Assignment: What's needed is a word-for-word retyping of the entries below, pictures omitted.

Information supplied:
--- START ---

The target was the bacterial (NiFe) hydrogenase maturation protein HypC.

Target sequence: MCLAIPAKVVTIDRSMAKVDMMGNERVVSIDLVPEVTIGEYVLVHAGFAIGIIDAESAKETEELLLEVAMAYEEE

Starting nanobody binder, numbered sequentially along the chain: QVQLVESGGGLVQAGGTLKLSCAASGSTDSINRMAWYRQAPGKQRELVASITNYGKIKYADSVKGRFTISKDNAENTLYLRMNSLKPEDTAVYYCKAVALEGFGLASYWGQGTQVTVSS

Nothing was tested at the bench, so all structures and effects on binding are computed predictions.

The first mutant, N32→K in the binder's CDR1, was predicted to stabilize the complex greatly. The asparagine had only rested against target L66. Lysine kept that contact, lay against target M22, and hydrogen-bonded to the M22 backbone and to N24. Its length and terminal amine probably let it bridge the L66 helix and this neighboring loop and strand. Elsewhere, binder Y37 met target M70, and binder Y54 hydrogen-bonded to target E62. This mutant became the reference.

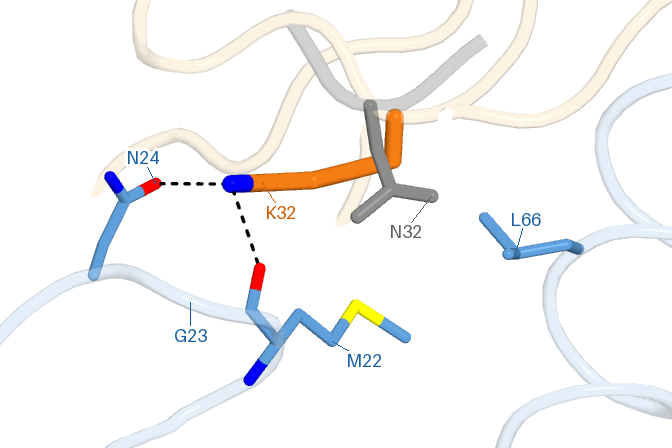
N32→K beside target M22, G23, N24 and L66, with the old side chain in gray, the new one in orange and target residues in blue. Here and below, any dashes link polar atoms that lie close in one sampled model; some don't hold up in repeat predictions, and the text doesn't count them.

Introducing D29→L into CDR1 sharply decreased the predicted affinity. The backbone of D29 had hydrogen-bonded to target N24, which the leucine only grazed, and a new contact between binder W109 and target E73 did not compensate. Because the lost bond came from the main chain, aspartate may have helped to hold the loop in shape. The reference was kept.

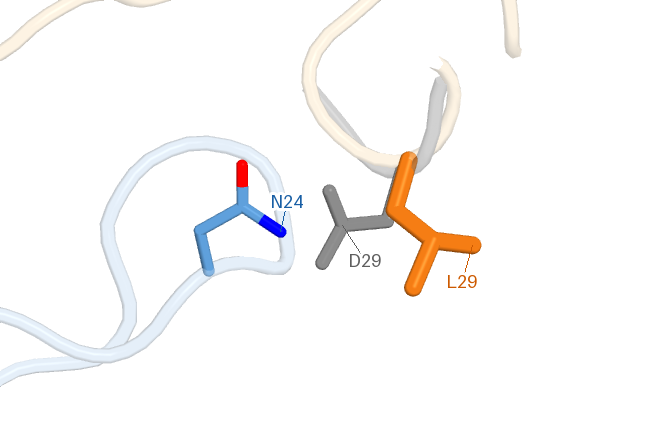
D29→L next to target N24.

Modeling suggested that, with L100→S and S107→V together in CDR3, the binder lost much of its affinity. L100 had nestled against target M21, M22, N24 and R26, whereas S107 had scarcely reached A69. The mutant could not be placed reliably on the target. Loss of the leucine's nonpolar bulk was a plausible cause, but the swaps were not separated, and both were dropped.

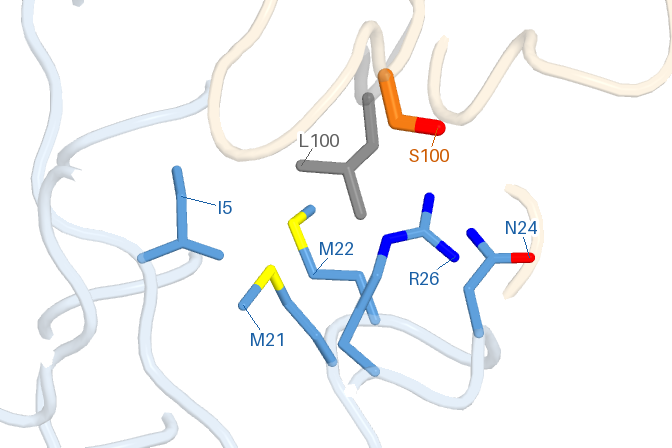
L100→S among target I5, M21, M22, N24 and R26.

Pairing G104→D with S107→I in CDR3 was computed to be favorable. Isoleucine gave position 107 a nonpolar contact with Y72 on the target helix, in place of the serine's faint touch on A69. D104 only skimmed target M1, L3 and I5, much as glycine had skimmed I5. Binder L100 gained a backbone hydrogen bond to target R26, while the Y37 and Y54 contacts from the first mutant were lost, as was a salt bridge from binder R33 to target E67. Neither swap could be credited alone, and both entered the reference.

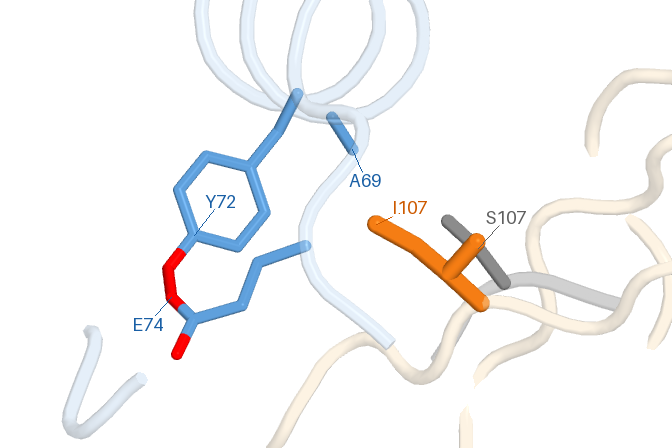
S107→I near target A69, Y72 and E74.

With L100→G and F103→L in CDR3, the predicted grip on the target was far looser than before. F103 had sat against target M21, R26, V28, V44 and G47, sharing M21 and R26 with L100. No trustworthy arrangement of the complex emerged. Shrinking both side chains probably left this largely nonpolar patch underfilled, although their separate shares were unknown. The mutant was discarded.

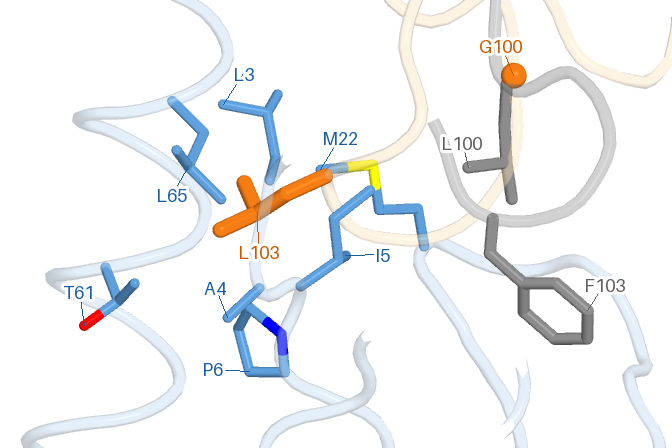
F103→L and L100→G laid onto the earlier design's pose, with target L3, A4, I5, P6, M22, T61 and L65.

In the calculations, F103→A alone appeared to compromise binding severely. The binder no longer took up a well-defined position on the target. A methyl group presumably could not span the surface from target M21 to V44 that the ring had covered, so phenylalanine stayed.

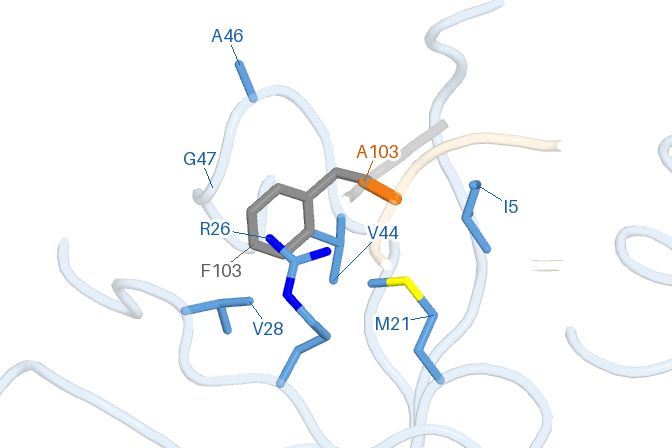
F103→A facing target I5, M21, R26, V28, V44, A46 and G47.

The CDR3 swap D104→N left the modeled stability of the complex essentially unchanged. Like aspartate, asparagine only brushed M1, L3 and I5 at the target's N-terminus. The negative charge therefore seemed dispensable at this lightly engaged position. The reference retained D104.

--- END ---

Result for this exercise:
The target was the bacterial (NiFe) hydrogenase maturation protein HypC.

Target sequence: MCLAIPAKVVTIDRSMAKVDMMGNERVVSIDLVPEVTIGEYVLVHAGFAIGIIDAESAKETEELLLEVAMAYEEE

Starting nanobody binder, numbered sequentially along the chain: QVQLVESGGGLVQAGGTLKLSCAASGSTDSINRMAWYRQAPGKQRELVASITNYGKIKYADSVKGRFTISKDNAENTLYLRMNSLKPEDTAVYYCKAVALEGFGLASYWGQGTQVTVSS

Nothing was tested at the bench, so all structures and effects on binding are computed predictions.

The first mutant, N32→K in the binder's CDR1, was predicted to stabilize the complex greatly. The asparagine had only rested against target L66. Lysine kept that contact, lay against target M22, and hydrogen-bonded to the M22 backbone and to N24. Its length and terminal amine probably let it bridge the L66 helix and this neighboring loop and strand. Elsewhere, binder Y37 met target M70, and binder Y54 hydrogen-bonded to target E62. This mutant became the reference.

N32→K beside target M22, G23, N24 and L66, with the old side chain in gray, the new one in orange and target residues in blue. Here and below, any dashes link polar atoms that lie close in one sampled model; some don't hold up in repeat predictions, and the text doesn't count them.

Introducing D29→L into CDR1 sharply decreased the predicted affinity. The backbone of D29 had hydrogen-bonded to target N24, which the leucine only grazed, and a new contact between binder W109 and target E73 did not compensate. Because the lost bond came from the main chain, aspartate may have helped to hold the loop in shape. The reference was kept.

D29→L next to target N24.

Modeling suggested that, with L100→S and S107→V together in CDR3, the binder lost much of its affinity. L100 had nestled against target M21, M22, N24 and R26, whereas S107 had scarcely reached A69. The mutant could not be placed reliably on the target. Loss of the leucine's nonpolar bulk was a plausible cause, but the swaps were not separated, and both were dropped.

L100→S among target I5, M21, M22, N24 and R26.

Pairing G104→D with S107→I in CDR3 was computed to be favorable. Isoleucine gave position 107 a nonpolar contact with Y72 on the target helix, in place of the serine's faint touch on A69. D104 only skimmed target M1, L3 and I5, much as glycine had skimmed I5. Binder L100 gained a backbone hydrogen bond to target R26, while the Y37 and Y54 contacts from the first mutant were lost, as was a salt bridge from binder R33 to target E67. Neither swap could be credited alone, and both entered the reference.

S107→I near target A69, Y72 and E74.

With L100→G and F103→L in CDR3, the predicted grip on the target was far looser than before. F103 had sat against target M21, R26, V28, V44 and G47, sharing M21 and R26 with L100. No trustworthy arrangement of the complex emerged. Shrinking both side chains probably left this largely nonpolar patch underfilled, although their separate shares were unknown. The mutant was discarded.

F103→L and L100→G laid onto the earlier design's pose, with target L3, A4, I5, P6, M22, T61 and L65.

In the calculations, F103→A alone appeared to compromise binding severely. The binder no longer took up a well-defined position on the target. A methyl group presumably could not span the surface from target M21 to V44 that the ring had covered, so phenylalanine stayed.

F103→A facing target I5, M21, R26, V28, V44, A46 and G47.

The CDR3 swap D104→N left the modeled stability of the complex essentially unchanged. Like aspartate, asparagine only brushed M1, L3 and I5 at the target's N-terminus. The negative charge therefore seemed dispensable at this lightly engaged position. The reference retained D104.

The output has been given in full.